Enhancing dielectric and piezoelectric properties of micro-ZnO/PDMS composite-based dielectrophoresis

This work aims to enhance the dielectric and piezoelectric properties of polydimethylsiloxane (PDMS) polymer filled with zinc oxide (ZnO) powders. Both ZnO nanoparticles and microparticles are used to prepare piezoelectric composites and a comparison of their dielectric responses is carried out. The experimental results reveal that a higher particle concentration gives rise to the increased dielectric permittivity of composites, especially when particles are aligned in the poling-direction-based dielectrophoretic process. Hence, the microparticles are chosen instead of the nano ones because the microscale facilitates the fabrication process of the composite, especially with high filler content. It also makes it possible to clearly record the movement of particles under alternating (AC) voltage application using optical microscopy. Significant improvement in the dielectric and piezoelectric behavior of the proposed composite has been successfully achieved via dielectrophoretic alignment of ZnO microparticles. This technique leads to increased connectivity between ZnO/ZnO interfaces, allowing for the creation of continuous aligned piezoelectric particles inside the polymer matrix. As a result, the piezoelectric effect is considerably boosted.
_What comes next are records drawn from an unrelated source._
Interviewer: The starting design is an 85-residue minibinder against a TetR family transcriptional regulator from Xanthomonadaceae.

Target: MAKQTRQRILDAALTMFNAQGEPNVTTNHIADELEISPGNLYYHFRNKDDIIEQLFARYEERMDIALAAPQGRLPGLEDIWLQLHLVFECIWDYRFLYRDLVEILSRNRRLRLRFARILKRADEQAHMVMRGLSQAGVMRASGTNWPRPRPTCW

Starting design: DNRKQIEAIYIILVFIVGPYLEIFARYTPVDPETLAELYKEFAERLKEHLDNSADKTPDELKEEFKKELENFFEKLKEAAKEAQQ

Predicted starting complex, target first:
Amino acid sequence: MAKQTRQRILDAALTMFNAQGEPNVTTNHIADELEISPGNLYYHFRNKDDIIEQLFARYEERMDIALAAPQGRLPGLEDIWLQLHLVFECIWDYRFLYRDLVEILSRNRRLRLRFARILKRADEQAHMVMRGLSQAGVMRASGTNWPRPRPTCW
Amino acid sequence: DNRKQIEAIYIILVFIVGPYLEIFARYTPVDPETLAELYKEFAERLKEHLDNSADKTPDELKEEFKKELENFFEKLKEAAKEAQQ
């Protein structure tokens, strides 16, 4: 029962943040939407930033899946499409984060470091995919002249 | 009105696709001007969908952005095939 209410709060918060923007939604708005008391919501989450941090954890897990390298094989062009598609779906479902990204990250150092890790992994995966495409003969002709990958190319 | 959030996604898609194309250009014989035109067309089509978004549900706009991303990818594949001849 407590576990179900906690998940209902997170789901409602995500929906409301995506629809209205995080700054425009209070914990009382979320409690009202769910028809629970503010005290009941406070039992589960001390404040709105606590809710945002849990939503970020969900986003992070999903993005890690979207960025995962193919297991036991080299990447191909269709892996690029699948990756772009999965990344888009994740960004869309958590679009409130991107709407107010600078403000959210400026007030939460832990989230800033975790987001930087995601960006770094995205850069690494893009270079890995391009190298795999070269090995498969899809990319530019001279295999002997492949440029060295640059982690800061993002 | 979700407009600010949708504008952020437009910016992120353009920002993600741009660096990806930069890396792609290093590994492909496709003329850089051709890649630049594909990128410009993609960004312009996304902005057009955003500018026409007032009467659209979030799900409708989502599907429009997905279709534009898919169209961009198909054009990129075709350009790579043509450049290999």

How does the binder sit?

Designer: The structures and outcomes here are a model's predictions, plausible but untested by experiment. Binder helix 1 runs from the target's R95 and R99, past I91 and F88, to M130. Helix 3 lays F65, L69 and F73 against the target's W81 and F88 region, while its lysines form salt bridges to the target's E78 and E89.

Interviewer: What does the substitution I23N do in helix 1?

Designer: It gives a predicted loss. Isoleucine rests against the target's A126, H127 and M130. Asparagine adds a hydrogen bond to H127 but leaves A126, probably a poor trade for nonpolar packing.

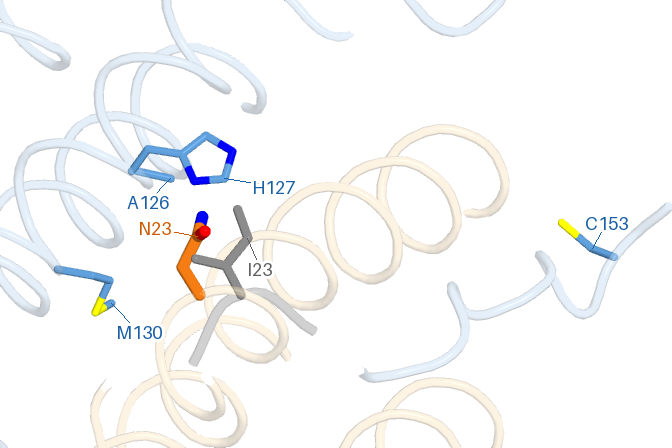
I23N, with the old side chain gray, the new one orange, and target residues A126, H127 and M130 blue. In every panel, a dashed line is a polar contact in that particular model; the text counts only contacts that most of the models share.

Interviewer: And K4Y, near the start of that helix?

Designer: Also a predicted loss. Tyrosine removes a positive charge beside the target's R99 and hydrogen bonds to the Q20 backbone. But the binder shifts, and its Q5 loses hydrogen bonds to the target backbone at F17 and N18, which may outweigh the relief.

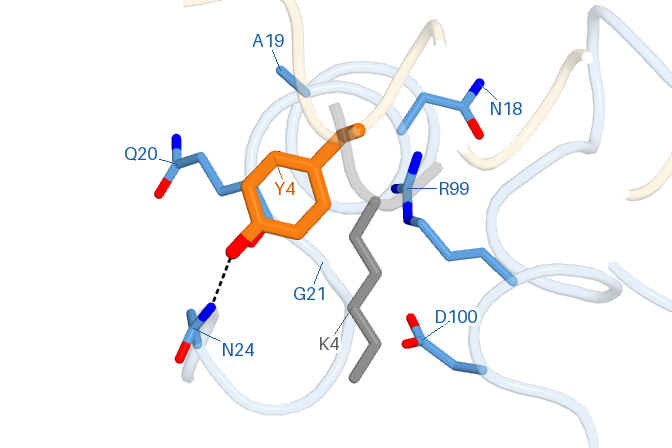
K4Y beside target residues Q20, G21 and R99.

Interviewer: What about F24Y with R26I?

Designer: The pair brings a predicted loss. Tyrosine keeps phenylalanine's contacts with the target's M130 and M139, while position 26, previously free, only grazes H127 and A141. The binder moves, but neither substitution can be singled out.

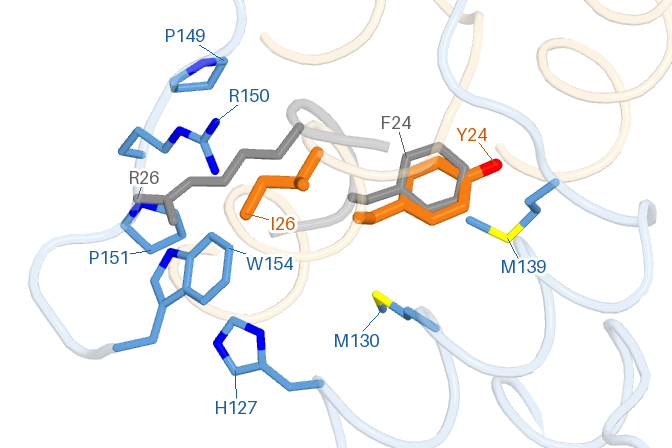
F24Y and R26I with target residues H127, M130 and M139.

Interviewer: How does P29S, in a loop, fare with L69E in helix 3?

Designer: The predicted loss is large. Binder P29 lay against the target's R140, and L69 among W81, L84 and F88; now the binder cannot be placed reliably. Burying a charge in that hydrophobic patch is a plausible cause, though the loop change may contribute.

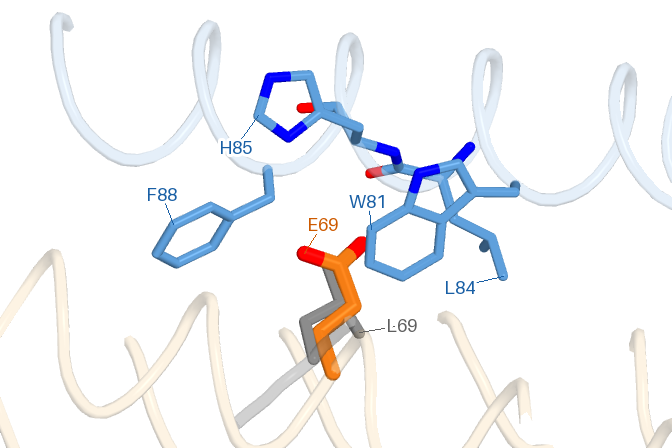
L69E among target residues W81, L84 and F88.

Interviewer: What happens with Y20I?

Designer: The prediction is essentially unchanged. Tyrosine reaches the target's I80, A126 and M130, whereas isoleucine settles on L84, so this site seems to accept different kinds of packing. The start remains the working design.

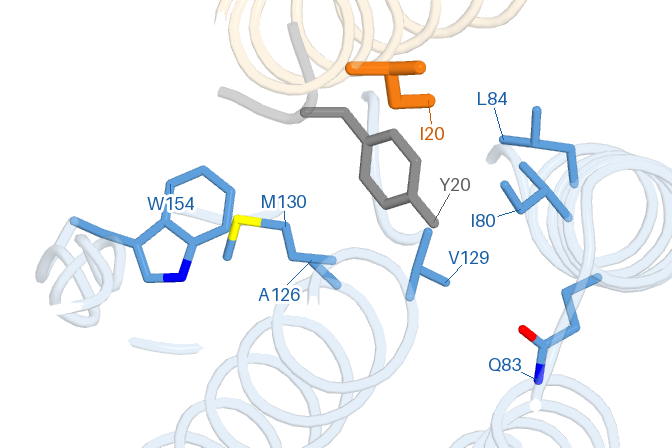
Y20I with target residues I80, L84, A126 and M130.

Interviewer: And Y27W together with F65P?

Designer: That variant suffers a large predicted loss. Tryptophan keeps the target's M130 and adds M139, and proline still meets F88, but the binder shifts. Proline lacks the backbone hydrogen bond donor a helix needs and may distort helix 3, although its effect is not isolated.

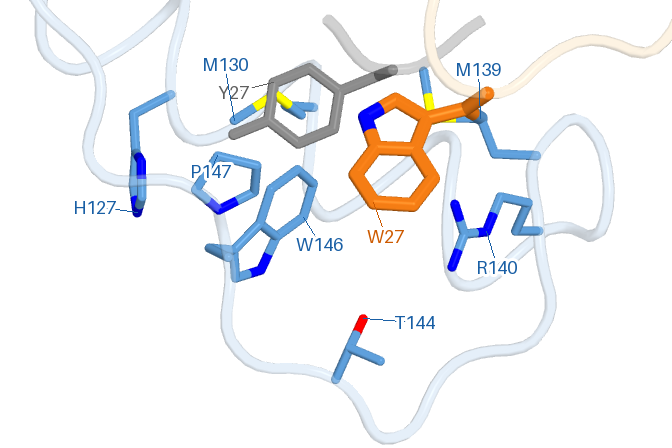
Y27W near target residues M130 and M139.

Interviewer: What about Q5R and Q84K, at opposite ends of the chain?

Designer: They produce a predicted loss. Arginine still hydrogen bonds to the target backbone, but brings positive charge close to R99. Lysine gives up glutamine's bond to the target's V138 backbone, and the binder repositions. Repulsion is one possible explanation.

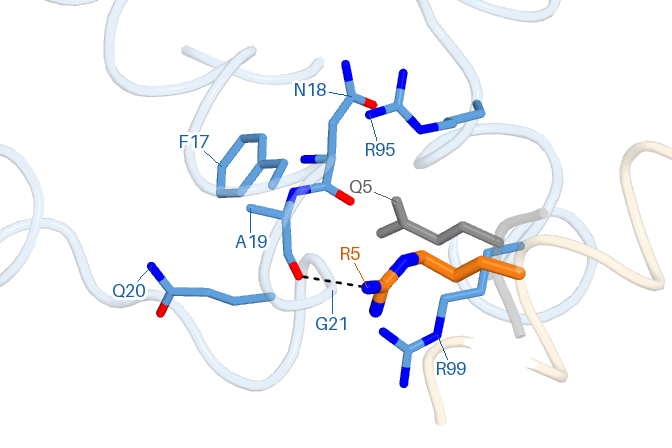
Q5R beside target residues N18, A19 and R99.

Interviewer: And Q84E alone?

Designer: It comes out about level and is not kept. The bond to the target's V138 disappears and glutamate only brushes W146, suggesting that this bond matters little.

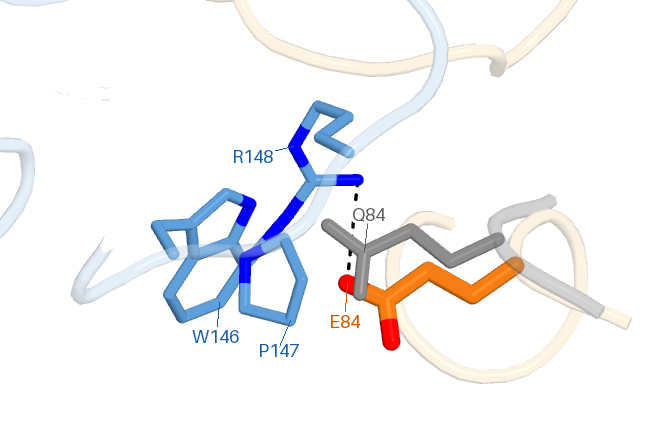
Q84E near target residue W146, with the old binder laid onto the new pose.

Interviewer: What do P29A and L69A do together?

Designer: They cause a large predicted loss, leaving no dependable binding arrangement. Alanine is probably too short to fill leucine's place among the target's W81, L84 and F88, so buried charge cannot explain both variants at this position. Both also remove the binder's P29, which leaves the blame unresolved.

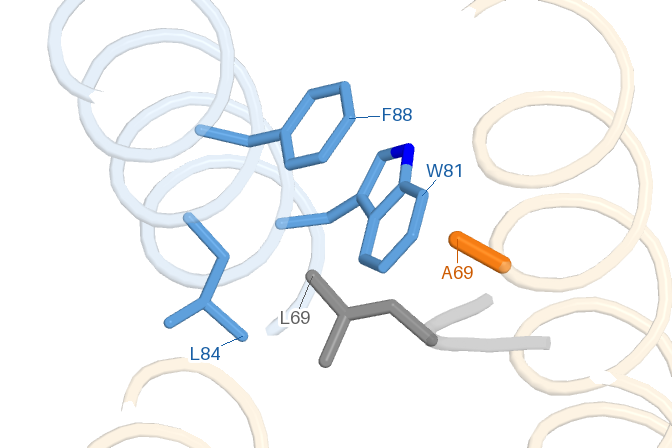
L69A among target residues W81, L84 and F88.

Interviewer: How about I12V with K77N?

Finally, the dielectric constant, as well as the charge coefficient of the ZnO particles, is estimated through theoretical approaches for composites containing particles arranged in chains or randomly dispersed. The model predictions are in good agreement with the experimental results. Furthermore, a finite element model (FEM) is developed using Comsol Multiphysics to evaluate these parameters in a 3D structure, which is then compared to those obtained by the above 2D-analytic models.